# ACTIVITY
Below are records; how many of their lines hold the string "where"? Reply with nothing but the number.

____________

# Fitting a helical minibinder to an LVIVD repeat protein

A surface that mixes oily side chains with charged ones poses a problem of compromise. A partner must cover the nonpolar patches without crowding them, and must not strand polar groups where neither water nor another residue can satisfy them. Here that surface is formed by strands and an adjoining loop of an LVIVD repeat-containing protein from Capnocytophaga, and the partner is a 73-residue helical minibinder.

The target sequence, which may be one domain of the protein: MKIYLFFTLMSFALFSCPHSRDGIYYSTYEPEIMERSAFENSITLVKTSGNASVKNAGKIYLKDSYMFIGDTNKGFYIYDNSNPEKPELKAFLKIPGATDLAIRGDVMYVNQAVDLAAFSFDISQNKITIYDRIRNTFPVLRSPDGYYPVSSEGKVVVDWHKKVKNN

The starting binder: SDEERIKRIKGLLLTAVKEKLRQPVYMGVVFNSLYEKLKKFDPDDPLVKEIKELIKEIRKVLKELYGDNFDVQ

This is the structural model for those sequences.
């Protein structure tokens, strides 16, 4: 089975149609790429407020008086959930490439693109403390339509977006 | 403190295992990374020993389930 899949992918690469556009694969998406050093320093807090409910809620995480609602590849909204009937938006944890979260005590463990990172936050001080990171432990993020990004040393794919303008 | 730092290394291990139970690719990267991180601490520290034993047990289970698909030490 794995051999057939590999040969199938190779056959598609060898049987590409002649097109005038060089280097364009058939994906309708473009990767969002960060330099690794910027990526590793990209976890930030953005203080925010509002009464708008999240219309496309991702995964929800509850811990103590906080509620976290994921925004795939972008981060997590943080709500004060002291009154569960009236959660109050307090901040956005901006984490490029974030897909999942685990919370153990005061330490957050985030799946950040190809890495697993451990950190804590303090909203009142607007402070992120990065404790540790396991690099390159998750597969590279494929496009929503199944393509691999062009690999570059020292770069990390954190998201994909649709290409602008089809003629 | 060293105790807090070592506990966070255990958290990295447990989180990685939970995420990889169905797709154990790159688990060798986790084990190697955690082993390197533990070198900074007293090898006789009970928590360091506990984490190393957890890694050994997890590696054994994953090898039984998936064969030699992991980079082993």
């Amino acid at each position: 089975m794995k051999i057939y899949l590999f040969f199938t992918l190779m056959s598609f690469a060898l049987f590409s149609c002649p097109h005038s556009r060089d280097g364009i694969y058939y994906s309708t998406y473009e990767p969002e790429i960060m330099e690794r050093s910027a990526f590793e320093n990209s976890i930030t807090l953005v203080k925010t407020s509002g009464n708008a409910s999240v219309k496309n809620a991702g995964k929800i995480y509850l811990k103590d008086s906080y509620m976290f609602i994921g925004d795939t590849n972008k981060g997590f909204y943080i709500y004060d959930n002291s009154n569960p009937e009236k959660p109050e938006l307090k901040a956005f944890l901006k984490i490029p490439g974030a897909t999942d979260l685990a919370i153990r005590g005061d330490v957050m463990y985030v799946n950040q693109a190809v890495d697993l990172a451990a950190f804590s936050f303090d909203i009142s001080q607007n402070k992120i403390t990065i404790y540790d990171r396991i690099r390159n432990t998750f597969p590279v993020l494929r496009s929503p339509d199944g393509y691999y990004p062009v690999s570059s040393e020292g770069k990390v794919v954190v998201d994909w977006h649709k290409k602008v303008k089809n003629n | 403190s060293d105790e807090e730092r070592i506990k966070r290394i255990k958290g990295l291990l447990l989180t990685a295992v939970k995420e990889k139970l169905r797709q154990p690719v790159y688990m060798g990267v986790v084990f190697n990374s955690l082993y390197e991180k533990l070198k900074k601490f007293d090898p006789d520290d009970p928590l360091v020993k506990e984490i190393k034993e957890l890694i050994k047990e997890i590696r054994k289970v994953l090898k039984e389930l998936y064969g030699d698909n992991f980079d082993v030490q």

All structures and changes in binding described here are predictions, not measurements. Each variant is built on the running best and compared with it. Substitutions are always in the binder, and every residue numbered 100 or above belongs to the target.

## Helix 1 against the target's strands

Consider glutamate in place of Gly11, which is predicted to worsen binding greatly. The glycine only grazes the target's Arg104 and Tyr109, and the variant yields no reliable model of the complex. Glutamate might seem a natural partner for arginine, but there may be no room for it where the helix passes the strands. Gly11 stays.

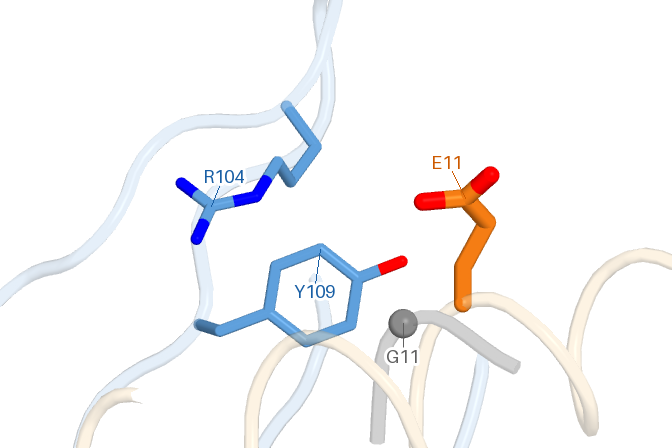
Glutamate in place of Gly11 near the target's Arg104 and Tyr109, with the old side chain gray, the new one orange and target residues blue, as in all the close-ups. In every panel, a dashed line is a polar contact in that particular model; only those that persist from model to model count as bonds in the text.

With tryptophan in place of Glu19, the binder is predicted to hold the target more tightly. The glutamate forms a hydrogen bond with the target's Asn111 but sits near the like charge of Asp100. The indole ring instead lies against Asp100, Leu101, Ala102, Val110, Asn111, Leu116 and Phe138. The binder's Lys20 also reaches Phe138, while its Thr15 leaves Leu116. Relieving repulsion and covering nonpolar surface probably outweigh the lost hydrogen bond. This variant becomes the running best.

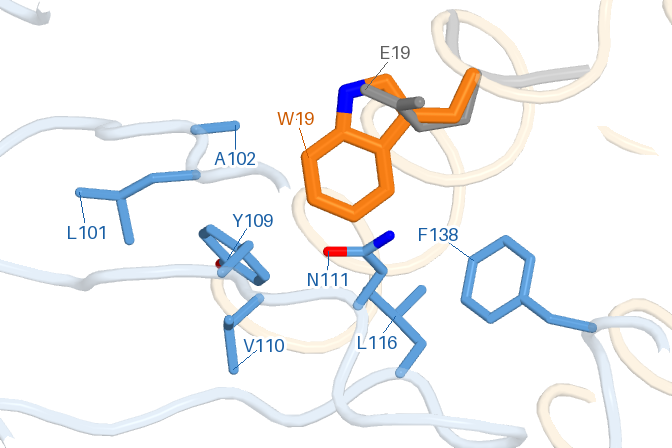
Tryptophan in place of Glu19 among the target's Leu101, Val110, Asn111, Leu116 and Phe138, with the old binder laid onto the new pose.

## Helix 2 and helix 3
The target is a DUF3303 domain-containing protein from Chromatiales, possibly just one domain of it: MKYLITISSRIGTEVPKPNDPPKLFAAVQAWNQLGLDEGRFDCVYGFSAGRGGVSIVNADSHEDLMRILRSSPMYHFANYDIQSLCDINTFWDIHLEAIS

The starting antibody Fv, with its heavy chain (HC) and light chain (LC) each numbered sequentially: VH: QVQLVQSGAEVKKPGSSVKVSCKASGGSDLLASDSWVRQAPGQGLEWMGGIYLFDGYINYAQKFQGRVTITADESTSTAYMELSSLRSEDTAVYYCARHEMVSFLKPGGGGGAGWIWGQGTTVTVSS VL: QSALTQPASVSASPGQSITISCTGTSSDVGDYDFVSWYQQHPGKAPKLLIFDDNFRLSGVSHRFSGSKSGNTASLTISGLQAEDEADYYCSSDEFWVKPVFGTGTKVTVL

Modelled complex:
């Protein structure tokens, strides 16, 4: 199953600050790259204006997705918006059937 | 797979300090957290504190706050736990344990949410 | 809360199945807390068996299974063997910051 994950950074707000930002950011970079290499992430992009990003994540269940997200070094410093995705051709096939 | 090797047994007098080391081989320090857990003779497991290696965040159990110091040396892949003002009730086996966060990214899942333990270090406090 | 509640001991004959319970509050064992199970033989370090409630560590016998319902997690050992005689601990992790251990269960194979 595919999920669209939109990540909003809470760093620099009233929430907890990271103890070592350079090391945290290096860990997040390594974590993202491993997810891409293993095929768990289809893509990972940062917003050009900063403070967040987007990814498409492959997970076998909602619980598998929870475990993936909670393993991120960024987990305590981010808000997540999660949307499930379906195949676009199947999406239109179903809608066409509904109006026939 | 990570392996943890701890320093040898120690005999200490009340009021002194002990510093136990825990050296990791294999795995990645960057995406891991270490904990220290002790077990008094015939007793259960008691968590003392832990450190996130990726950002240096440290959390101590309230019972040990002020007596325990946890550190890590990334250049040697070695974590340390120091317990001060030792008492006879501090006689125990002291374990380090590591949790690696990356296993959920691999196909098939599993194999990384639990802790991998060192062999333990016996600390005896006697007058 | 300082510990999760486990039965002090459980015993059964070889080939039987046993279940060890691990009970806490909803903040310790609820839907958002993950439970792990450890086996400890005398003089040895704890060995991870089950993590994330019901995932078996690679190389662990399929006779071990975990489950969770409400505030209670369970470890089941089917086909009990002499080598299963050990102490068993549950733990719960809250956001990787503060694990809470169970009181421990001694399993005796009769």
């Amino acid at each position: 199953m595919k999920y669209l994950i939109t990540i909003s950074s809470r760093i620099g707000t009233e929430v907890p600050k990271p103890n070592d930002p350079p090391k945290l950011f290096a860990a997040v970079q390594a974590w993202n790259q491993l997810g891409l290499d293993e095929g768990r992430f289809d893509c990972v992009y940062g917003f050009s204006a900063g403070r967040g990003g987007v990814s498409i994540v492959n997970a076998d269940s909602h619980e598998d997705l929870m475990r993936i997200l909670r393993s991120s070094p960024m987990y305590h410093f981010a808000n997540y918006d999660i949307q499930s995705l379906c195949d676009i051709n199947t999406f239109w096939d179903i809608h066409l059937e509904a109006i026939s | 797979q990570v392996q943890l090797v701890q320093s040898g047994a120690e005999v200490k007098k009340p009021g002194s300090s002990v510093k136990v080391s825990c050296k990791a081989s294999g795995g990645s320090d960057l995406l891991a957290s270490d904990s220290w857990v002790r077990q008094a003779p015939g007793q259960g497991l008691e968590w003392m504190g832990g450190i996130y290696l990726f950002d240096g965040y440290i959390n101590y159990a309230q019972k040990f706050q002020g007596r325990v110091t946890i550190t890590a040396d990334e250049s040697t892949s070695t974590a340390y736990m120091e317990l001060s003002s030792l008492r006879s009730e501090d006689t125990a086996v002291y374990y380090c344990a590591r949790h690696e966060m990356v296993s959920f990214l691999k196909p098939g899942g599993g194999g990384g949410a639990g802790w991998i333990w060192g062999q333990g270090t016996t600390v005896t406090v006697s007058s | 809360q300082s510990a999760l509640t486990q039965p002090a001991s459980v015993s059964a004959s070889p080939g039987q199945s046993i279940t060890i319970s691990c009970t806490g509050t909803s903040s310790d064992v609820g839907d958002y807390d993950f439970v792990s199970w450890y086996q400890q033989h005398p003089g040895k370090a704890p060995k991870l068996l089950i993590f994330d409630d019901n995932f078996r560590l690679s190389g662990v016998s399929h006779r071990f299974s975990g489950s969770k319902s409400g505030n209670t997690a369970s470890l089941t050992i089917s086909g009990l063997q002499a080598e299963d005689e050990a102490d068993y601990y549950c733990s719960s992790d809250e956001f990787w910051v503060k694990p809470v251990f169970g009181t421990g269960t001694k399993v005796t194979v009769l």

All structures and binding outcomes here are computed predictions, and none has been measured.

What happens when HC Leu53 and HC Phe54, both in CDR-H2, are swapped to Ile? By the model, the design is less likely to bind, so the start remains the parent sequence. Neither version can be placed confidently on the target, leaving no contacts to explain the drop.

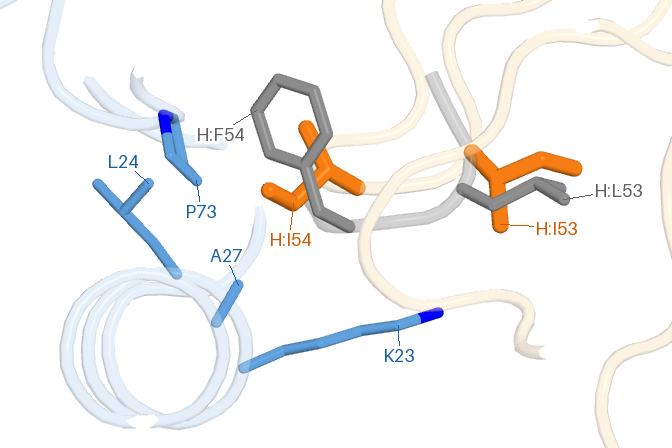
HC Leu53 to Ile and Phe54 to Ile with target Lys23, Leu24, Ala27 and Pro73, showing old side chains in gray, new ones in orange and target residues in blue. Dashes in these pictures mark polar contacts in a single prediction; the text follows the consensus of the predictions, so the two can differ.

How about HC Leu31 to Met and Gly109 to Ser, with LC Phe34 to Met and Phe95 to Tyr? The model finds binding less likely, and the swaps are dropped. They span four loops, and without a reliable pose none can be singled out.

____________

# SOLUTION
2